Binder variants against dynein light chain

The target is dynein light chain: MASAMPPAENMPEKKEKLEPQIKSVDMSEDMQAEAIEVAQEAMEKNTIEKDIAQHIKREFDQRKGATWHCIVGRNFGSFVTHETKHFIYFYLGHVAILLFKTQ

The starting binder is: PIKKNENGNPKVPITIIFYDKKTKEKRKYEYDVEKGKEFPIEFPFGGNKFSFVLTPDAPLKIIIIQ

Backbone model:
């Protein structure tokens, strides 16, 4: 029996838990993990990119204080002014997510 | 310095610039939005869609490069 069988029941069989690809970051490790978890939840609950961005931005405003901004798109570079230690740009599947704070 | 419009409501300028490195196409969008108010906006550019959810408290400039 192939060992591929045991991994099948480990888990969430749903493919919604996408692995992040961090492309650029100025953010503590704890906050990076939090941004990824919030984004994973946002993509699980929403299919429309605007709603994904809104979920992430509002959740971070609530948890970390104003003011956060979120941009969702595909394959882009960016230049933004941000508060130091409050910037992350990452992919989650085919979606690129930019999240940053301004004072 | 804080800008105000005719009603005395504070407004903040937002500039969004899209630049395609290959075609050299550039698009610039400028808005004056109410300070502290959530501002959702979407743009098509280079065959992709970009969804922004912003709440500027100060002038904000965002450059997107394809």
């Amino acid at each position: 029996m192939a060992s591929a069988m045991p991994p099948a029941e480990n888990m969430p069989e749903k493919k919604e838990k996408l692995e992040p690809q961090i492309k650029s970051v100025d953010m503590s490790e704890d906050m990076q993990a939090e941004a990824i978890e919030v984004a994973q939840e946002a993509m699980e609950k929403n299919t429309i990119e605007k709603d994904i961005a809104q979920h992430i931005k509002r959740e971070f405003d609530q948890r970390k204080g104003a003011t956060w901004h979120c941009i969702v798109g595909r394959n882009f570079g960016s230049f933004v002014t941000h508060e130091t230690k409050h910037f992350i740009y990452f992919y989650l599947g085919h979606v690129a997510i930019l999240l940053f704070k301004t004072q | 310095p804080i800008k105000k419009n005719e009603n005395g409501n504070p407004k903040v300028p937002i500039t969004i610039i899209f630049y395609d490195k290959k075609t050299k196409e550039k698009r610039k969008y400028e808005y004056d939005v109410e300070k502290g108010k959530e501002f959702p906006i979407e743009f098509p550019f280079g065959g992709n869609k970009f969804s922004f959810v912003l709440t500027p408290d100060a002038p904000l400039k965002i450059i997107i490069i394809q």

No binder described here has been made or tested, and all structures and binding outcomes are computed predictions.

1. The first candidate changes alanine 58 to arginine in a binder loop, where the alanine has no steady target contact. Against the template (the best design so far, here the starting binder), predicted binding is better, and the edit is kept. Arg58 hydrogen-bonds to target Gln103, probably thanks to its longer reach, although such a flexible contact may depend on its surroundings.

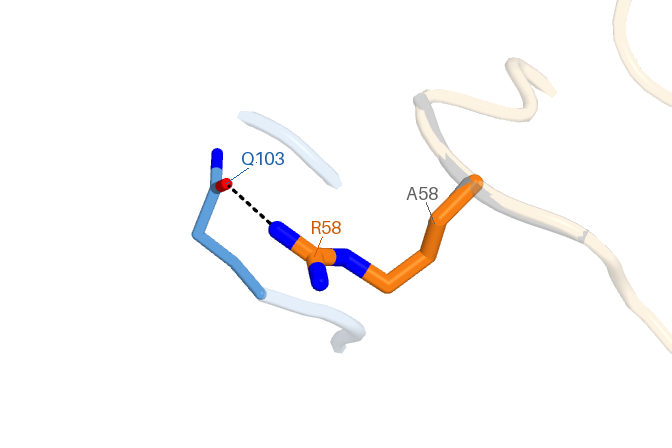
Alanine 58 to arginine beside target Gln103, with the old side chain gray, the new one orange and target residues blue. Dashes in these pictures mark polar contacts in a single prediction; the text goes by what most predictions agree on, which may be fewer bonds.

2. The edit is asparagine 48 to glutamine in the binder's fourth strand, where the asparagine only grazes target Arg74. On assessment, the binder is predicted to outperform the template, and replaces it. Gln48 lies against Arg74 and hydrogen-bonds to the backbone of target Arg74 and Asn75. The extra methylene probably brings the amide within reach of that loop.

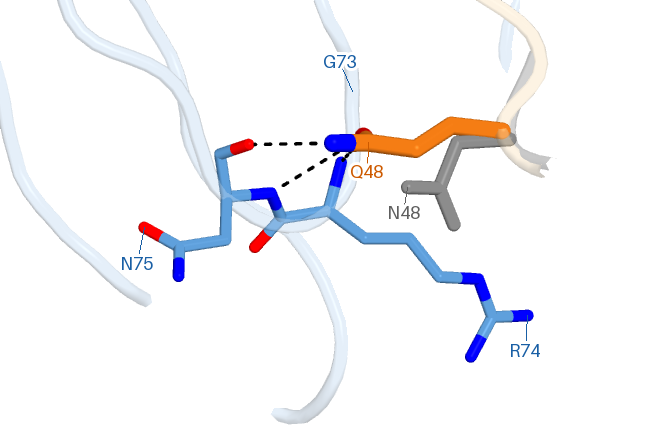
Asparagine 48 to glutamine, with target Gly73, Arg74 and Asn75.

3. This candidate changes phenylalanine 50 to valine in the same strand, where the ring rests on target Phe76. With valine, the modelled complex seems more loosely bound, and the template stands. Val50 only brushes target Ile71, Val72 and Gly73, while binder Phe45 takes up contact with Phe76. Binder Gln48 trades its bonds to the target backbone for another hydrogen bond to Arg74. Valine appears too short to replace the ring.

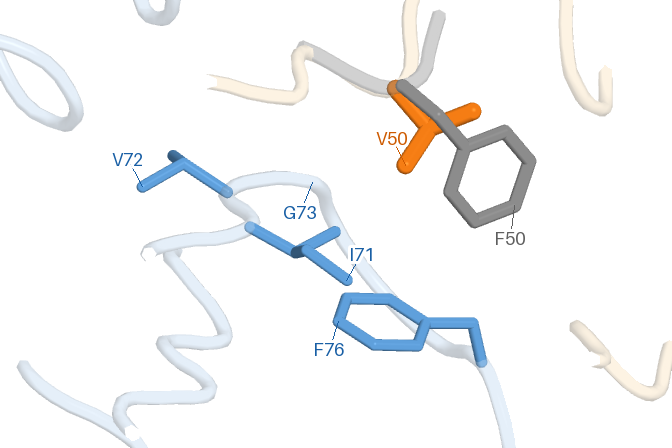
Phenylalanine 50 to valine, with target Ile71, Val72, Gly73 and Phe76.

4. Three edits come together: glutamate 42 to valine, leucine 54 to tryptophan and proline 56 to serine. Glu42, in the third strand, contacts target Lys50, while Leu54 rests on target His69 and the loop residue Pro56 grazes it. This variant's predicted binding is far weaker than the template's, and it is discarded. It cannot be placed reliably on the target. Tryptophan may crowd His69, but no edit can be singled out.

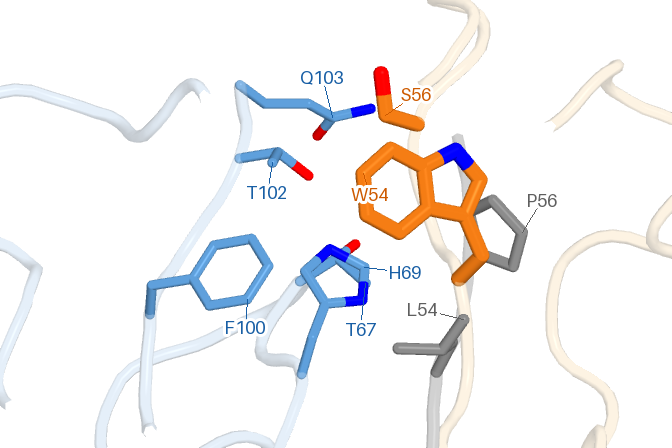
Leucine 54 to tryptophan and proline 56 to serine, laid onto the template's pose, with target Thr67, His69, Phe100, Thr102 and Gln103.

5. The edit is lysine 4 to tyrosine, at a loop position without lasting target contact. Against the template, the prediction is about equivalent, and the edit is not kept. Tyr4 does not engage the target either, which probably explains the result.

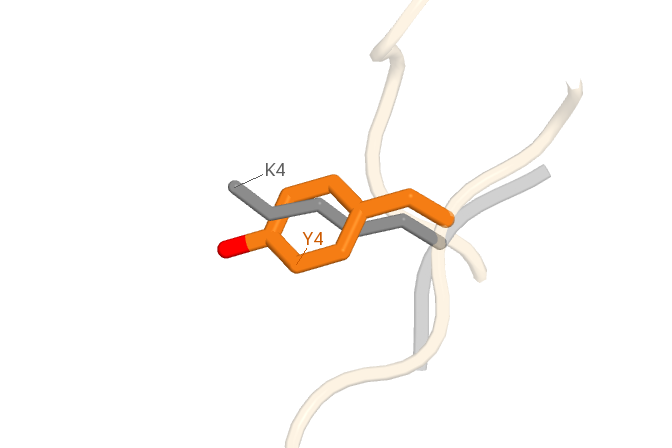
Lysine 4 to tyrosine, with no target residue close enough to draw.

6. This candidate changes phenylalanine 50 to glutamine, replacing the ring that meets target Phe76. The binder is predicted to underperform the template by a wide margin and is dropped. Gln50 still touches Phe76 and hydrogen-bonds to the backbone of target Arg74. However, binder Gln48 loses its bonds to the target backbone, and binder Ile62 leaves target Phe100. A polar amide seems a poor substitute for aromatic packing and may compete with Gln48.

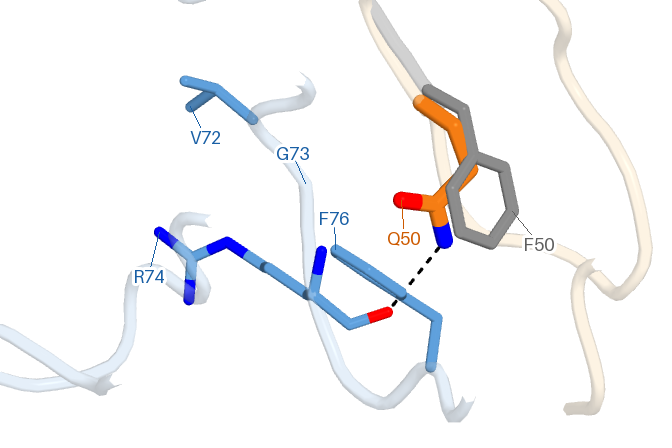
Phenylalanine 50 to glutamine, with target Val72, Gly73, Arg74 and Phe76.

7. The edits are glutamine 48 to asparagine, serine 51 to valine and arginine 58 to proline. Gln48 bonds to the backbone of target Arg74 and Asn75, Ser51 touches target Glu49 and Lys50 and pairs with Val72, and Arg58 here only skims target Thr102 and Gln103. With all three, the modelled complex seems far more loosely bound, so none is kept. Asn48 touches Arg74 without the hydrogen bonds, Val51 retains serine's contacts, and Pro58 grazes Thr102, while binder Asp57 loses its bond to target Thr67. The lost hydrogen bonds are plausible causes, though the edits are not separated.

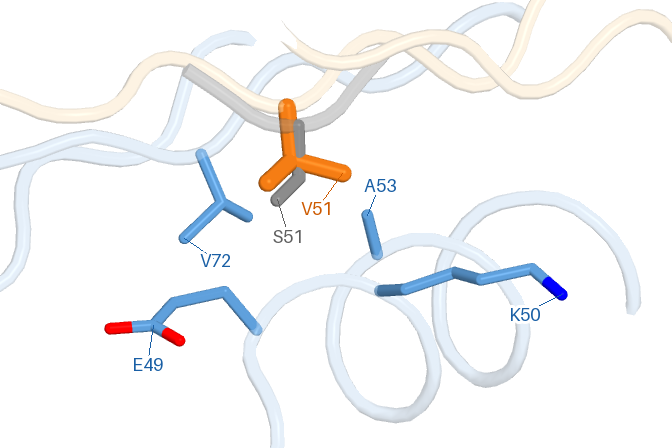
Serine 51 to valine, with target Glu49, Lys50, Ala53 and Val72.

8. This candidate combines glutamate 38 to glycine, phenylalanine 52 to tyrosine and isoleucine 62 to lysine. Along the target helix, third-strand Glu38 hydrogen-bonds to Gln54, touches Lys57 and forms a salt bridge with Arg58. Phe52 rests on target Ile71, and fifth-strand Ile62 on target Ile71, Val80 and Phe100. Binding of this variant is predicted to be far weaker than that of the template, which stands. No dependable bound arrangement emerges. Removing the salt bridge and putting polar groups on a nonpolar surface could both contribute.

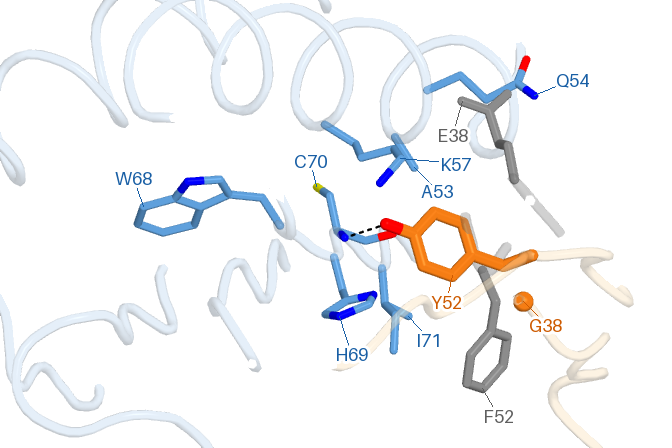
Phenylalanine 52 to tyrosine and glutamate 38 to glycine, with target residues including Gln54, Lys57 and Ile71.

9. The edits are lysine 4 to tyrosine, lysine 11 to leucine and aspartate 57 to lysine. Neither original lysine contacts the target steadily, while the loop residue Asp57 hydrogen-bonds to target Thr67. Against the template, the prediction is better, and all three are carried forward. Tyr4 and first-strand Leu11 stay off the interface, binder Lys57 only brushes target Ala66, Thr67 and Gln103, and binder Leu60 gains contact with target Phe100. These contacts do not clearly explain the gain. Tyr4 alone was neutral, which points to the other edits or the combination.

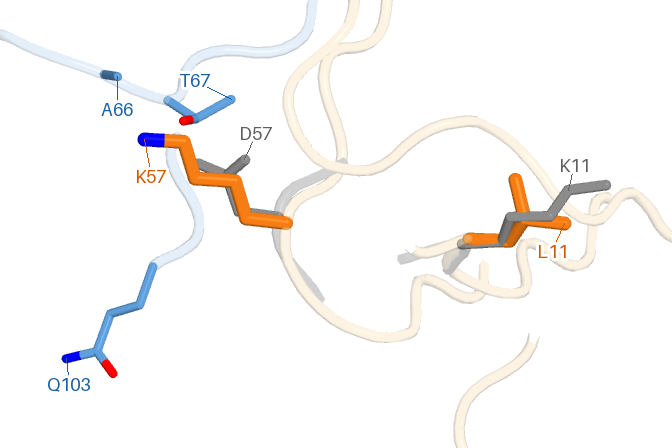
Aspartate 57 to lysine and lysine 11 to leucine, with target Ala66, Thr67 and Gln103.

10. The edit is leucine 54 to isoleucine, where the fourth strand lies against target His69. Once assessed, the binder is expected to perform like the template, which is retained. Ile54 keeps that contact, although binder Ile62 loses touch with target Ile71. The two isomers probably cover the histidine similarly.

^^^^

EXERCISE — With the pictures excluded, the records are to be reproduced exactly.

TASK ANSWER —
Binder variants against dynein light chain

The target is dynein light chain: MASAMPPAENMPEKKEKLEPQIKSVDMSEDMQAEAIEVAQEAMEKNTIEKDIAQHIKREFDQRKGATWHCIVGRNFGSFVTHETKHFIYFYLGHVAILLFKTQ

The starting binder is: PIKKNENGNPKVPITIIFYDKKTKEKRKYEYDVEKGKEFPIEFPFGGNKFSFVLTPDAPLKIIIIQ

Backbone model:
């Protein structure tokens, strides 16, 4: 029996838990993990990119204080002014997510 | 310095610039939005869609490069 069988029941069989690809970051490790978890939840609950961005931005405003901004798109570079230690740009599947704070 | 419009409501300028490195196409969008108010906006550019959810408290400039 192939060992591929045991991994099948480990888990969430749903493919919604996408692995992040961090492309650029100025953010503590704890906050990076939090941004990824919030984004994973946002993509699980929403299919429309605007709603994904809104979920992430509002959740971070609530948890970390104003003011956060979120941009969702595909394959882009960016230049933004941000508060130091409050910037992350990452992919989650085919979606690129930019999240940053301004004072 | 804080800008105000005719009603005395504070407004903040937002500039969004899209630049395609290959075609050299550039698009610039400028808005004056109410300070502290959530501002959702979407743009098509280079065959992709970009969804922004912003709440500027100060002038904000965002450059997107394809």
């Amino acid at each position: 029996m192939a060992s591929a069988m045991p991994p099948a029941e480990n888990m969430p069989e749903k493919k919604e838990k996408l692995e992040p690809q961090i492309k650029s970051v100025d953010m503590s490790e704890d906050m990076q993990a939090e941004a990824i978890e919030v984004a994973q939840e946002a993509m699980e609950k929403n299919t429309i990119e605007k709603d994904i961005a809104q979920h992430i931005k509002r959740e971070f405003d609530q948890r970390k204080g104003a003011t956060w901004h979120c941009i969702v798109g595909r394959n882009f570079g960016s230049f933004v002014t941000h508060e130091t230690k409050h910037f992350i740009y990452f992919y989650l599947g085919h979606v690129a997510i930019l999240l940053f704070k301004t004072q | 310095p804080i800008k105000k419009n005719e009603n005395g409501n504070p407004k903040v300028p937002i500039t969004i610039i899209f630049y395609d490195k290959k075609t050299k196409e550039k698009r610039k969008y400028e808005y004056d939005v109410e300070k502290g108010k959530e501002f959702p906006i979407e743009f098509p550019f280079g065959g992709n869609k970009f969804s922004f959810v912003l709440t500027p408290d100060a002038p904000l400039k965002i450059i997107i490069i394809q």

No binder described here has been made or tested, and all structures and binding outcomes are computed predictions.

1. The first candidate changes alanine 58 to arginine in a binder loop, where the alanine has no steady target contact. Against the template (the best design so far, here the starting binder), predicted binding is better, and the edit is kept. Arg58 hydrogen-bonds to target Gln103, probably thanks to its longer reach, although such a flexible contact may depend on its surroundings.

Alanine 58 to arginine beside target Gln103, with the old side chain gray, the new one orange and target residues blue. Dashes in these pictures mark polar contacts in a single prediction; the text goes by what most predictions agree on, which may be fewer bonds.

2. The edit is asparagine 48 to glutamine in the binder's fourth strand, where the asparagine only grazes target Arg74. On assessment, the binder is predicted to outperform the template, and replaces it. Gln48 lies against Arg74 and hydrogen-bonds to the backbone of target Arg74 and Asn75. The extra methylene probably brings the amide within reach of that loop.

Asparagine 48 to glutamine, with target Gly73, Arg74 and Asn75.

3. This candidate changes phenylalanine 50 to valine in the same strand, where the ring rests on target Phe76. With valine, the modelled complex seems more loosely bound, and the template stands. Val50 only brushes target Ile71, Val72 and Gly73, while binder Phe45 takes up contact with Phe76. Binder Gln48 trades its bonds to the target backbone for another hydrogen bond to Arg74. Valine appears too short to replace the ring.

Phenylalanine 50 to valine, with target Ile71, Val72, Gly73 and Phe76.

4. Three edits come together: glutamate 42 to valine, leucine 54 to tryptophan and proline 56 to serine. Glu42, in the third strand, contacts target Lys50, while Leu54 rests on target His69 and the loop residue Pro56 grazes it. This variant's predicted binding is far weaker than the template's, and it is discarded. It cannot be placed reliably on the target. Tryptophan may crowd His69, but no edit can be singled out.

Leucine 54 to tryptophan and proline 56 to serine, laid onto the template's pose, with target Thr67, His69, Phe100, Thr102 and Gln103.

5. The edit is lysine 4 to tyrosine, at a loop position without lasting target contact. Against the template, the prediction is about equivalent, and the edit is not kept. Tyr4 does not engage the target either, which probably explains the result.

Lysine 4 to tyrosine, with no target residue close enough to draw.

6. This candidate changes phenylalanine 50 to glutamine, replacing the ring that meets target Phe76. The binder is predicted to underperform the template by a wide margin and is dropped. Gln50 still touches Phe76 and hydrogen-bonds to the backbone of target Arg74. However, binder Gln48 loses its bonds to the target backbone, and binder Ile62 leaves target Phe100. A polar amide seems a poor substitute for aromatic packing and may compete with Gln48.

Phenylalanine 50 to glutamine, with target Val72, Gly73, Arg74 and Phe76.

7. The edits are glutamine 48 to asparagine, serine 51 to valine and arginine 58 to proline. Gln48 bonds to the backbone of target Arg74 and Asn75, Ser51 touches target Glu49 and Lys50 and pairs with Val72, and Arg58 here only skims target Thr102 and Gln103. With all three, the modelled complex seems far more loosely bound, so none is kept. Asn48 touches Arg74 without the hydrogen bonds, Val51 retains serine's contacts, and Pro58 grazes Thr102, while binder Asp57 loses its bond to target Thr67. The lost hydrogen bonds are plausible causes, though the edits are not separated.

Serine 51 to valine, with target Glu49, Lys50, Ala53 and Val72.

8. This candidate combines glutamate 38 to glycine, phenylalanine 52 to tyrosine and isoleucine 62 to lysine. Along the target helix, third-strand Glu38 hydrogen-bonds to Gln54, touches Lys57 and forms a salt bridge with Arg58. Phe52 rests on target Ile71, and fifth-strand Ile62 on target Ile71, Val80 and Phe100. Binding of this variant is predicted to be far weaker than that of the template, which stands. No dependable bound arrangement emerges. Removing the salt bridge and putting polar groups on a nonpolar surface could both contribute.

Phenylalanine 52 to tyrosine and glutamate 38 to glycine, with target residues including Gln54, Lys57 and Ile71.

9. The edits are lysine 4 to tyrosine, lysine 11 to leucine and aspartate 57 to lysine. Neither original lysine contacts the target steadily, while the loop residue Asp57 hydrogen-bonds to target Thr67. Against the template, the prediction is better, and all three are carried forward. Tyr4 and first-strand Leu11 stay off the interface, binder Lys57 only brushes target Ala66, Thr67 and Gln103, and binder Leu60 gains contact with target Phe100. These contacts do not clearly explain the gain. Tyr4 alone was neutral, which points to the other edits or the combination.

Aspartate 57 to lysine and lysine 11 to leucine, with target Ala66, Thr67 and Gln103.

10. The edit is leucine 54 to isoleucine, where the fourth strand lies against target His69. Once assessed, the binder is expected to perform like the template, which is retained. Ile54 keeps that contact, although binder Ile62 loses touch with target Ile71. The two isomers probably cover the histidine similarly.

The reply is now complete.